これをCtrlキー+XからYes(Yを入力)のEnterキー入力で保存します。
Webサーバの起動
ファイルを保存した同じディレクトリでPython3でWebサーバを起動します。以下のようにコマンドを入力します。
$ python3 -m http.server
ブラウザで表示する
Windows側からブラウザを起動して以下のURLを入力します。
http://localhost:8000/index.html
以下のように表示されました。HTMLファイルとしては何行もありましたが、表示されたのは1行です。もちろんそのように書いているので正しく表示されています。
別のPCやスマホで表示する
テスト的なものですが、Webサーバなので同じネットワーク上であれば別のPCやスマホからアクセス出来ます。別のPCやスマホからブラウザで上記のように表示出来るということです。それをやってみます。(※もし同じことを実際に試してみるのであれば自宅やモバイルWifi、テザリングなど完全な自分の環境でやってみて下さい。)
以下の手順でやってみます。順番に書きます。
webサーバの起動
前項のようにコマンド( python3 -m http.server)を入力してサーバを起動します。そのターミナルは起動した状態のままにしておきます。
webサーバのIPアドレスの確認
webサーバのIPアドレス、つまり自分のPCのIPアドレスを確認します。IPアドレスとはまさにネットワーク上のPCのアドレスです。但しここではローカルネットワーク内で有効なIPアドレスです。
これを以下の手順で確認します。
別のターミナルの起動
ここではWindows10のWSL(Debian)なので、Windows10からDebianを別途起動します。ここで以下のようにコマンドを入力します。まずはここではこのまま入力するか、以下のコマンドをコピーしてDebianの画面にマウスの右クリックでペーストして実行してみて下さい。
$ ip -f inet -o addr
慣れていないとこういった呪文的、暗号的な点で拒否反応が出るかもしれないですが、まあ見てください。ここから自分のIPアドレスを絞り込むのですが、有線LANとWifiの場合で探すところが違います。

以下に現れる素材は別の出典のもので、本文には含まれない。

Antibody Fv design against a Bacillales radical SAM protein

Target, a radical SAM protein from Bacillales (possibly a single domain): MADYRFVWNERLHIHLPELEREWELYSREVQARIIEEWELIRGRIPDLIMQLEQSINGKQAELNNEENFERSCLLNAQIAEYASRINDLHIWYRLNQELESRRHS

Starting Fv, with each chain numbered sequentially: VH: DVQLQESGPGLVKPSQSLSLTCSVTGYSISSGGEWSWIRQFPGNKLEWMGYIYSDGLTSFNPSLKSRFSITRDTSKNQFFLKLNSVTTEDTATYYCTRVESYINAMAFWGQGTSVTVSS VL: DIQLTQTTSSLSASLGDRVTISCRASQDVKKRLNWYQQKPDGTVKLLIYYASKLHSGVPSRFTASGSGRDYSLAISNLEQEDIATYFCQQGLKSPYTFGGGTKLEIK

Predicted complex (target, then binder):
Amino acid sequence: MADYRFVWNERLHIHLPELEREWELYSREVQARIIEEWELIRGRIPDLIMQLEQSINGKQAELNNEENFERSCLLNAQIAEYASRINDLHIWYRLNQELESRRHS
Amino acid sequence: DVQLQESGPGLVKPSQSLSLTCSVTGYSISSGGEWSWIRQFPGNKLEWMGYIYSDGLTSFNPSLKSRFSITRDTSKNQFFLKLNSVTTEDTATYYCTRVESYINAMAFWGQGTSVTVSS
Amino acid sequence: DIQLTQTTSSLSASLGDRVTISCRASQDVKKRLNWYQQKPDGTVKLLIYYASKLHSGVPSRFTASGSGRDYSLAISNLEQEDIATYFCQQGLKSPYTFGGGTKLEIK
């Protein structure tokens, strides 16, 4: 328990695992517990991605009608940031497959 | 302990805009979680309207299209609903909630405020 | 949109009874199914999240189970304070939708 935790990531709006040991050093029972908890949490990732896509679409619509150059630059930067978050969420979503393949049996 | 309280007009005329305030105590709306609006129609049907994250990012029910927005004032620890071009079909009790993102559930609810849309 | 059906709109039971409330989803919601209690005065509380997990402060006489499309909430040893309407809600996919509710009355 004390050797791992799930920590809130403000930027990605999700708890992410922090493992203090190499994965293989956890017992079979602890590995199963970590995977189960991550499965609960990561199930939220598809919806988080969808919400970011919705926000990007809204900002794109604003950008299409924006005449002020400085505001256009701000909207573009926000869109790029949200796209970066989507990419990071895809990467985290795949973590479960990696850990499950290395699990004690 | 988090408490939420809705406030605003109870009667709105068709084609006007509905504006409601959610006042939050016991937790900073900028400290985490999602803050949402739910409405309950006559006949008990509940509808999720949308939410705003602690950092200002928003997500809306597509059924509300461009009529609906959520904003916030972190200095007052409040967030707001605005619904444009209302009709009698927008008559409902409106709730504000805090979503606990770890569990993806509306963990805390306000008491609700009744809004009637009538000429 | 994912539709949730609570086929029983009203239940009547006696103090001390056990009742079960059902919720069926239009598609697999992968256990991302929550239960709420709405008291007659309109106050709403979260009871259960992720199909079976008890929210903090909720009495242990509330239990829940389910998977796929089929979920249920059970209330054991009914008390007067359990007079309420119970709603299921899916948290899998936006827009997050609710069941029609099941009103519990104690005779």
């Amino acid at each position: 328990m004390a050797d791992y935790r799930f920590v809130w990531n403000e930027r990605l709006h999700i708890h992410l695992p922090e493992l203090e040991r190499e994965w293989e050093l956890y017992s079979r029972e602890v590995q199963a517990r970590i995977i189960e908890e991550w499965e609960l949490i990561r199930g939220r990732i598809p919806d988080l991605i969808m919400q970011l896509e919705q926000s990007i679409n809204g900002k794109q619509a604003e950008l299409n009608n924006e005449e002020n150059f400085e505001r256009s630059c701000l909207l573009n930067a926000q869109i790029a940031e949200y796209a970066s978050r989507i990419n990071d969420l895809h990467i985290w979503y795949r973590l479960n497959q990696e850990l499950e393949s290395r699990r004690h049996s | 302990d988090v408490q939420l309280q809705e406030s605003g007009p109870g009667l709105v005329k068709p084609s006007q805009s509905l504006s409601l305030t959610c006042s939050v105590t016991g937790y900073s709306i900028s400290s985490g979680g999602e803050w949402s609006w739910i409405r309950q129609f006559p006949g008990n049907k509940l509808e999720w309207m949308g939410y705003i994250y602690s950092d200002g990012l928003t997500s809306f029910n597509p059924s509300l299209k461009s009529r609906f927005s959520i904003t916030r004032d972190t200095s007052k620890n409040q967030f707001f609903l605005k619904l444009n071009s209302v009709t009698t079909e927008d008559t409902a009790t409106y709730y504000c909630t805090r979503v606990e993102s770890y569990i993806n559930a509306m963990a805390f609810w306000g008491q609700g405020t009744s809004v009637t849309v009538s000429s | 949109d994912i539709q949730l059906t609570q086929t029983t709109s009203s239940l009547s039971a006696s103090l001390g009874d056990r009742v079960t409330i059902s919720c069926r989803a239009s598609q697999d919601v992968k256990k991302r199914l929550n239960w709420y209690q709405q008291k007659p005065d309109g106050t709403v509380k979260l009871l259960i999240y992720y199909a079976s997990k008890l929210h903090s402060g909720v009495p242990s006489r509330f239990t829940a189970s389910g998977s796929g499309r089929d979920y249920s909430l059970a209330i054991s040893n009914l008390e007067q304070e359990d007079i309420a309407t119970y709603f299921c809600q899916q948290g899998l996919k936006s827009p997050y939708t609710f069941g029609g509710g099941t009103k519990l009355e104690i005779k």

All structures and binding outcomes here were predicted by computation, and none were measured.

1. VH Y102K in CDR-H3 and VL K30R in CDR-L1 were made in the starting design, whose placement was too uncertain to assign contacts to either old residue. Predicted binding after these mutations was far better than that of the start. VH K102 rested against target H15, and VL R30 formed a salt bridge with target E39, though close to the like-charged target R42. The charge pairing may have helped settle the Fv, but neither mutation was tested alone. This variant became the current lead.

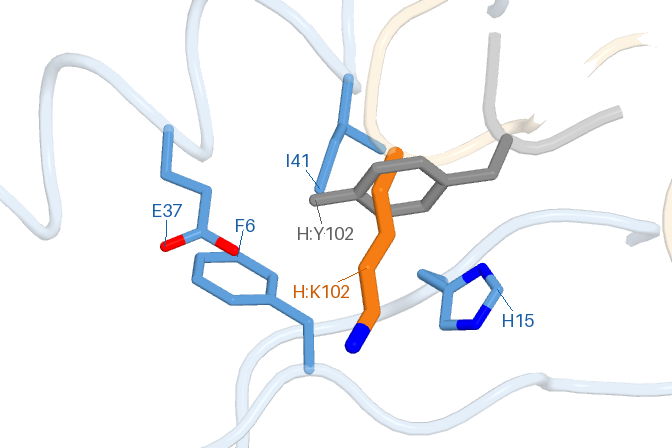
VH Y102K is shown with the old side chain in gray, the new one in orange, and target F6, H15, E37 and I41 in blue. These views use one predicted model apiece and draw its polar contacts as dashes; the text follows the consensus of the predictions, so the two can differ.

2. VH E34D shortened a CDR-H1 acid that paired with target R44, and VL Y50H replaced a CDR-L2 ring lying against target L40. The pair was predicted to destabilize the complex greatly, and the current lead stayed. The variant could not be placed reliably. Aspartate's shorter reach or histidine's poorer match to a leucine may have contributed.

私の場合は今wifiを使っています。この場合は、通常wifi0という行を探します。以下です。
この192.168.3.163というのが私のPCの(ローカルの)IPアドレスです。
有線LANの場合は通常eth0を探します。以下です。
但し、今はLANケーブルは接続されていないのでこのIPアドレスは有効ではありません。
pingコマンドで自分との接続確認
以下のようなコマンドを入力します。
$ ping 自分のIPアドレス
私の場合は、wifiで接続しているので以下です。
$ ping 192.168.3.163
以下のようになりました。これが正常に通信出来ている状態です。つまり自分のIPアドレスはここでは192.168.3.168ということです。
Ctrlキー+Cで中断して下さい。
このpingコマンドで有効でないアドレスを入力をするとエラーメッセージかレスポンスがないかになります。
他のPCやスマホからアクセス
これが本題です。まずは他のPCやスマホを同じネットワークに接続します。私の場合は同じwifiにタブレットを接続しました。
(私の場合はタブレットの)ブラウザのURLに以下を入力します。8000というのはポート番号というものでこの場合はPythonで起動したWebサーバのプログラムのことを指定しています。

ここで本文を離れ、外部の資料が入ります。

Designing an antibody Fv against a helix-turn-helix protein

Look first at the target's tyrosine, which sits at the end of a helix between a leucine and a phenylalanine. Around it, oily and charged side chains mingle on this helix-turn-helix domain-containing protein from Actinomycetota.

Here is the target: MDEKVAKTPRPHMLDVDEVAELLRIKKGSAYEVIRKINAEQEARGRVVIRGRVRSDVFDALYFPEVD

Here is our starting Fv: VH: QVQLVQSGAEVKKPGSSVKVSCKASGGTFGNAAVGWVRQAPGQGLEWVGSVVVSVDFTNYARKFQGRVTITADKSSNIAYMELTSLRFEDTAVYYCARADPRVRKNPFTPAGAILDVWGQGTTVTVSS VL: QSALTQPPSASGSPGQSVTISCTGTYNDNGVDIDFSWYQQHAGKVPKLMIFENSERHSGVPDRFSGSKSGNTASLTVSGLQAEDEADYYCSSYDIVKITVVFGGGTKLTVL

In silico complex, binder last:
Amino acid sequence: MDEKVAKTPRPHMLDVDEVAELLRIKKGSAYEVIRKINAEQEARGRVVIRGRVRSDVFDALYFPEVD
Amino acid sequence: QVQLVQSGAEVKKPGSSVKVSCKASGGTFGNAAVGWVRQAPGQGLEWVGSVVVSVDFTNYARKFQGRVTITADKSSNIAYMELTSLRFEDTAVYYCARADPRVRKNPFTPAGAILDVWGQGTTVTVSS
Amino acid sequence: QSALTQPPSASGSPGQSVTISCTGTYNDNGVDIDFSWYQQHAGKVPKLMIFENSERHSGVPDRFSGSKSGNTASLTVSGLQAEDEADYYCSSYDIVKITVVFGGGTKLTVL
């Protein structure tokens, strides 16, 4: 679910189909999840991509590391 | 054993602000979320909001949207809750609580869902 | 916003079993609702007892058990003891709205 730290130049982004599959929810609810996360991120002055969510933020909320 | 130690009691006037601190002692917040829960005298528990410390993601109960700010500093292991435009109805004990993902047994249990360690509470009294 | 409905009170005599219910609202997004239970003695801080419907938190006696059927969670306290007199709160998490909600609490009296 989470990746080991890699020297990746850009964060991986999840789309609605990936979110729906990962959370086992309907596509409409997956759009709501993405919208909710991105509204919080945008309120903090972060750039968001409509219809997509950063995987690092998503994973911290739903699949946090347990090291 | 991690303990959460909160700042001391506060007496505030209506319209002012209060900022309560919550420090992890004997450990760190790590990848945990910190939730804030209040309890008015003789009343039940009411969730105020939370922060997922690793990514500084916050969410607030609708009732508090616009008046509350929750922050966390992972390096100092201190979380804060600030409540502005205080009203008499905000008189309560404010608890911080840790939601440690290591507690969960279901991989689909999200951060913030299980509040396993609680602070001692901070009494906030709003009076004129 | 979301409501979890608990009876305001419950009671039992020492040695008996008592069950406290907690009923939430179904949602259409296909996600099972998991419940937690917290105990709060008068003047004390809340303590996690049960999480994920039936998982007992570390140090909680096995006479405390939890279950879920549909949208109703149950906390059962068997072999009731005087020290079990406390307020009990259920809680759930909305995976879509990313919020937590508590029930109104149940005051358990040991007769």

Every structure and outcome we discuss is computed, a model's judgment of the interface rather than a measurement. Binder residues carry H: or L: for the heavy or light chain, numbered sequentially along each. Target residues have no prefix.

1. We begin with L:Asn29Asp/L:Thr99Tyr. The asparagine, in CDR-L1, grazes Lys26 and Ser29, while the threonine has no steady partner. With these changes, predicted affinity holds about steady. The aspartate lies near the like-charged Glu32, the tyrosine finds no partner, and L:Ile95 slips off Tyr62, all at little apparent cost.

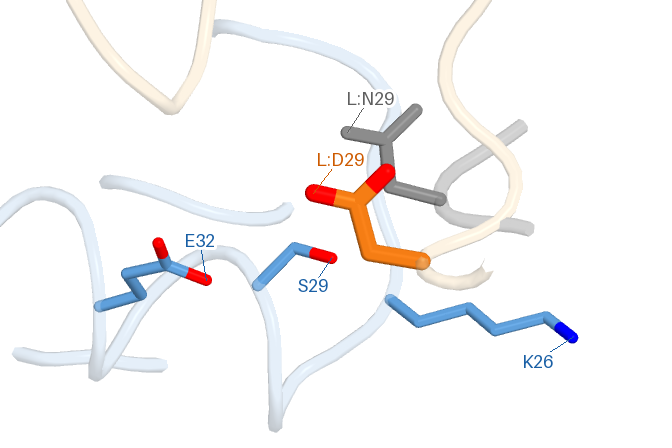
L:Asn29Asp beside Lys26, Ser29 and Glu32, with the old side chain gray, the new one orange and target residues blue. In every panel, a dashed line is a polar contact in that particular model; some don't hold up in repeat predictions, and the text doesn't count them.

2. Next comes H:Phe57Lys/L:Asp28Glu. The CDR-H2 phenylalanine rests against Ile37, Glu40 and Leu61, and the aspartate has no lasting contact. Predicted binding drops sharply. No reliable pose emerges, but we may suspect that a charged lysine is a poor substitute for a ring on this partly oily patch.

http://webサーバのPCのIPアドレス:8000/index.html
今の私の場合は以下です。
http://192.168.3.163:8000/index.html
以下のように表示出来ました。ローカルエリア内ですが自分のWebサーバに別のクライアントからアクセス出来たということです。
Webサーバの画面では以下のようにログ(実行経過)が表示されました。何回も再表示させたのでログとして何行も残っています。
※PCのセキュリティソフトやその他の制限で接続、表示出来ない場合があると思います。その場合は、セキュリティで遮断されなければこのように表示出来るとご理解下さい。
またその場合は、Webサーバを動かしているPCのブラウザで上記のようにIPアドレスを指定して表示させてみて下さい。URLにIPアドレスが指定出来るということが見えればいいと思います。
http://localhost:8000/index.html
これを以下のように入力します。
http://192.168.3.163:8000/index.html
以下のように表示されます。
まとめ的に
PythonでWebプログラミングの基礎というテーマで書いていますが、そのベースにインターネットのプロトコル(通信規約)のTCP/IPが存在するということも重要です。このTCP/IPの全てではなくても、必要な部分を理解した上でないとPythonでのWebプログラミングも難しくなってくるということです。
このTCP/IPについても書いていきたいですが、次回はひとまず動的ページの生成というテーマで書きます。